Laïka s’est réfugiée dans le silence depuis que je lui ai dit que nous allons au village et qu’au village là-bas, il y a peut-être la télévision, mais aucune antenne pour capter les chaînes internationales. Pas de Disney Channel en vie. Annélie demande le nom des arbres, elle voit des lianes partout. À un moment donné, la voiture s’arrête net, car une famille d’éléphants traverse la voix. Annélie tape dans ses mains et dit d’une voix enthousiaste :

- Je vais raconter tout ça à mes amis à l’école. Ils ne vont pas en croire leurs oreilles. Ils diront que je suis une menteuse.

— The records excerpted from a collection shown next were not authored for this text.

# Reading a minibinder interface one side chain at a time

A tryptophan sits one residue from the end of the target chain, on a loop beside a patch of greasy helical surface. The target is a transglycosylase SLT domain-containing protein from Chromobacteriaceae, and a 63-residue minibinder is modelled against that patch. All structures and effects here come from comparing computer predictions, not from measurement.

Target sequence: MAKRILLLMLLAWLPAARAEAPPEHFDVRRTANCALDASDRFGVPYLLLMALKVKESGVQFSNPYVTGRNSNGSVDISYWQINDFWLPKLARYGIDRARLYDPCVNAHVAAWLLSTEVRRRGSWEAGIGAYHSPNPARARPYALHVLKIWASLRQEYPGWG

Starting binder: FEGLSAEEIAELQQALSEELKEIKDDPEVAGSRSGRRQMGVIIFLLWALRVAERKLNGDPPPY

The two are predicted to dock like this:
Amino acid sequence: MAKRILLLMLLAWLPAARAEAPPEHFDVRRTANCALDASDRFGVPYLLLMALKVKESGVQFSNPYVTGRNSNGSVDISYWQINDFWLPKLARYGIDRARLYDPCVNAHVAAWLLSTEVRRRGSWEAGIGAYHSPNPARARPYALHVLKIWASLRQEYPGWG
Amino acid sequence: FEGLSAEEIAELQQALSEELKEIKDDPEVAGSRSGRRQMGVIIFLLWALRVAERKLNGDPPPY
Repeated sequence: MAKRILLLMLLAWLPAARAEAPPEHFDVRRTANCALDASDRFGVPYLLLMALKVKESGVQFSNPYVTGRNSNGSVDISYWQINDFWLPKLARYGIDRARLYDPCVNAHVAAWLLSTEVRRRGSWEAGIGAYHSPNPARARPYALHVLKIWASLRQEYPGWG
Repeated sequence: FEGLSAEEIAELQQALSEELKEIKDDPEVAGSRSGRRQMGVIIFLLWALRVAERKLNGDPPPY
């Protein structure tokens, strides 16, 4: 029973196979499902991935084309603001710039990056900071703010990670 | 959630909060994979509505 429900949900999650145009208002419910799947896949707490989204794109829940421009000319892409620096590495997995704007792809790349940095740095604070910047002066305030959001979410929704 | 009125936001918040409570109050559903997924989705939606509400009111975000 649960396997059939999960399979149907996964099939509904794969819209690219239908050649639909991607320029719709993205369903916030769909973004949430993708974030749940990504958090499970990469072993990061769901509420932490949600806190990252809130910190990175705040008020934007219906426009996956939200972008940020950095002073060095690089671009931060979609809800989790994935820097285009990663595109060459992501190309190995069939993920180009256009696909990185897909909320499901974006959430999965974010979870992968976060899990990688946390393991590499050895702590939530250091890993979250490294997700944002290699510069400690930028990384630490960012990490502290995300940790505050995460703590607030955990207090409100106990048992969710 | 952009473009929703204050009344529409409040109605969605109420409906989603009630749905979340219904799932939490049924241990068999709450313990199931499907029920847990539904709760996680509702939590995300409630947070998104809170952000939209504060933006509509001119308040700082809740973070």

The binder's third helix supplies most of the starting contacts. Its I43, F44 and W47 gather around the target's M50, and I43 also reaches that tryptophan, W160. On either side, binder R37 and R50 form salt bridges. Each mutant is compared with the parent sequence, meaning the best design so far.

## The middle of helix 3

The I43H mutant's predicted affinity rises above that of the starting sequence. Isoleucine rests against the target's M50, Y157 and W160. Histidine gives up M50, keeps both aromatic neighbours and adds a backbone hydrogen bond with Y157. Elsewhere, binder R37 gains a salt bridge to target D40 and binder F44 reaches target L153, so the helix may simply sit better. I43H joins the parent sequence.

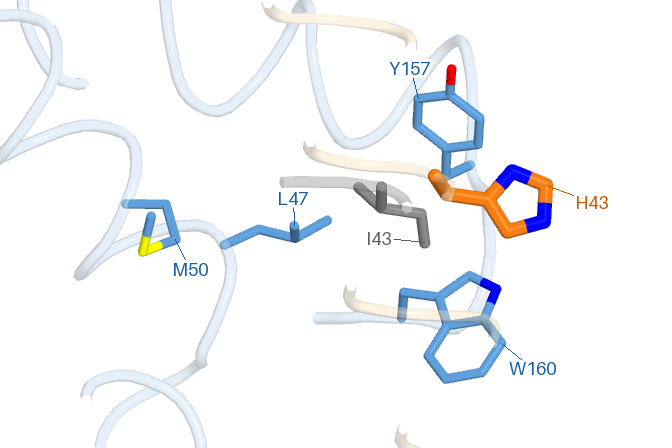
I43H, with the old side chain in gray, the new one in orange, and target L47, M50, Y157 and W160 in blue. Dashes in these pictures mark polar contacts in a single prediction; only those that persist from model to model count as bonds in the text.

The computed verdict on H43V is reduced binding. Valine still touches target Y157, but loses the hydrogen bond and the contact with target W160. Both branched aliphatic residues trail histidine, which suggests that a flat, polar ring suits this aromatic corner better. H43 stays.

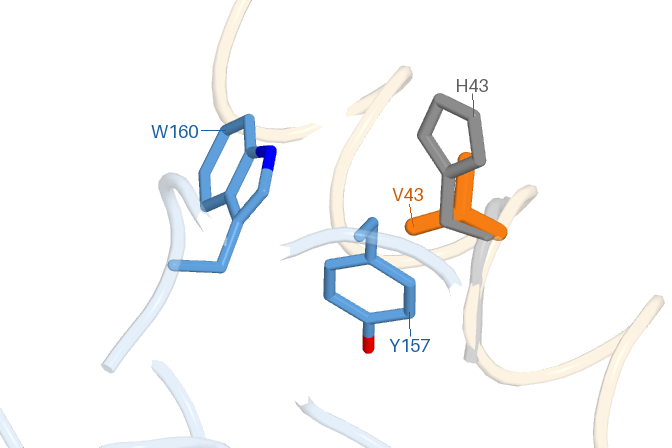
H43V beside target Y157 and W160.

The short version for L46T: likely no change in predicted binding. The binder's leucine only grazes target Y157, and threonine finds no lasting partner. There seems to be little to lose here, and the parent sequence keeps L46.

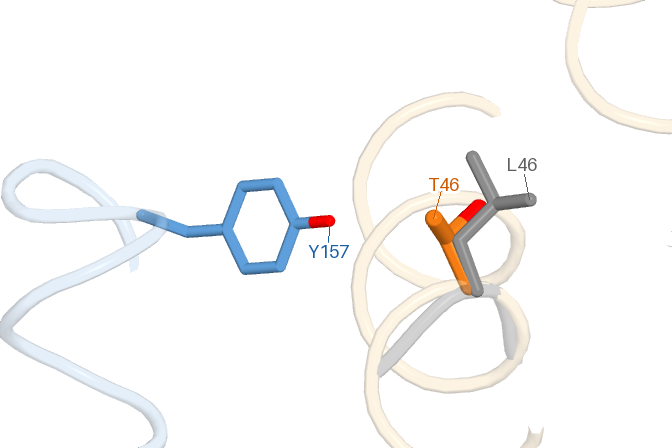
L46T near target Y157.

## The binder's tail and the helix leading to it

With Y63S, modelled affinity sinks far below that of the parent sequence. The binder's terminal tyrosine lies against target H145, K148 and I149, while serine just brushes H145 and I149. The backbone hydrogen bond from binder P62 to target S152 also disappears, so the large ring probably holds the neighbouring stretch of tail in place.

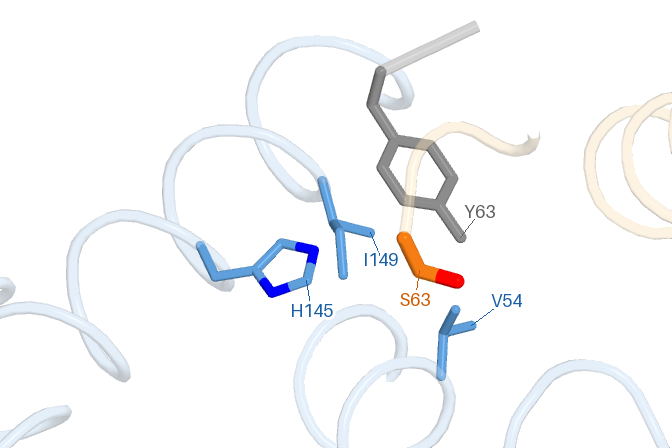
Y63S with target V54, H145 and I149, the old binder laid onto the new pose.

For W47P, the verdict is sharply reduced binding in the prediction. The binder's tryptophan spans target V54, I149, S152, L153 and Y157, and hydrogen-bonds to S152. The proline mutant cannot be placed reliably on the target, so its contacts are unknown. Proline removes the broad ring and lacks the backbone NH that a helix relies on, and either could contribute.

Ça me fait sourire. Quand je pense que les animaux étaient mon quotidien quand, petite, j’accompagnais celle que je considérais comme ma mère, aux champs ! Combien de fois, en allant à l’école à pied, sommes-nous tombés sur un sanglier ou même un porc et pique ! C’était avant. On nous apprenait à vivre avec les animaux, en respectant la nature. Cela pour mes filles, mes petites citadines, c’est de la science-fiction.

 

Quand enfin, nous arrivons dans le village de mon enfance, c’est l’effervescence. Le village s’est rempli de petites têtes venues en vacances chez les grands-parents. Enfin, pour ceux qui n’ont pas honte de ce retour aux sources, envoyer les enfants en vacances est naturel. D’autres personnes, dont je fais partie, ont quitté ces lieux pour ne plus jamais y remettre les pieds.

L’on me reconnaît aussitôt lorsque je dis mon nom. La rumeur de mon arrivée se répand dans le village. De vieilles personnes qui ont fait mon enfance et sont encore en vie arrivent, certaines se tenant encore bien droites sur leurs jambes, d’autres s’appuyant sur une canne.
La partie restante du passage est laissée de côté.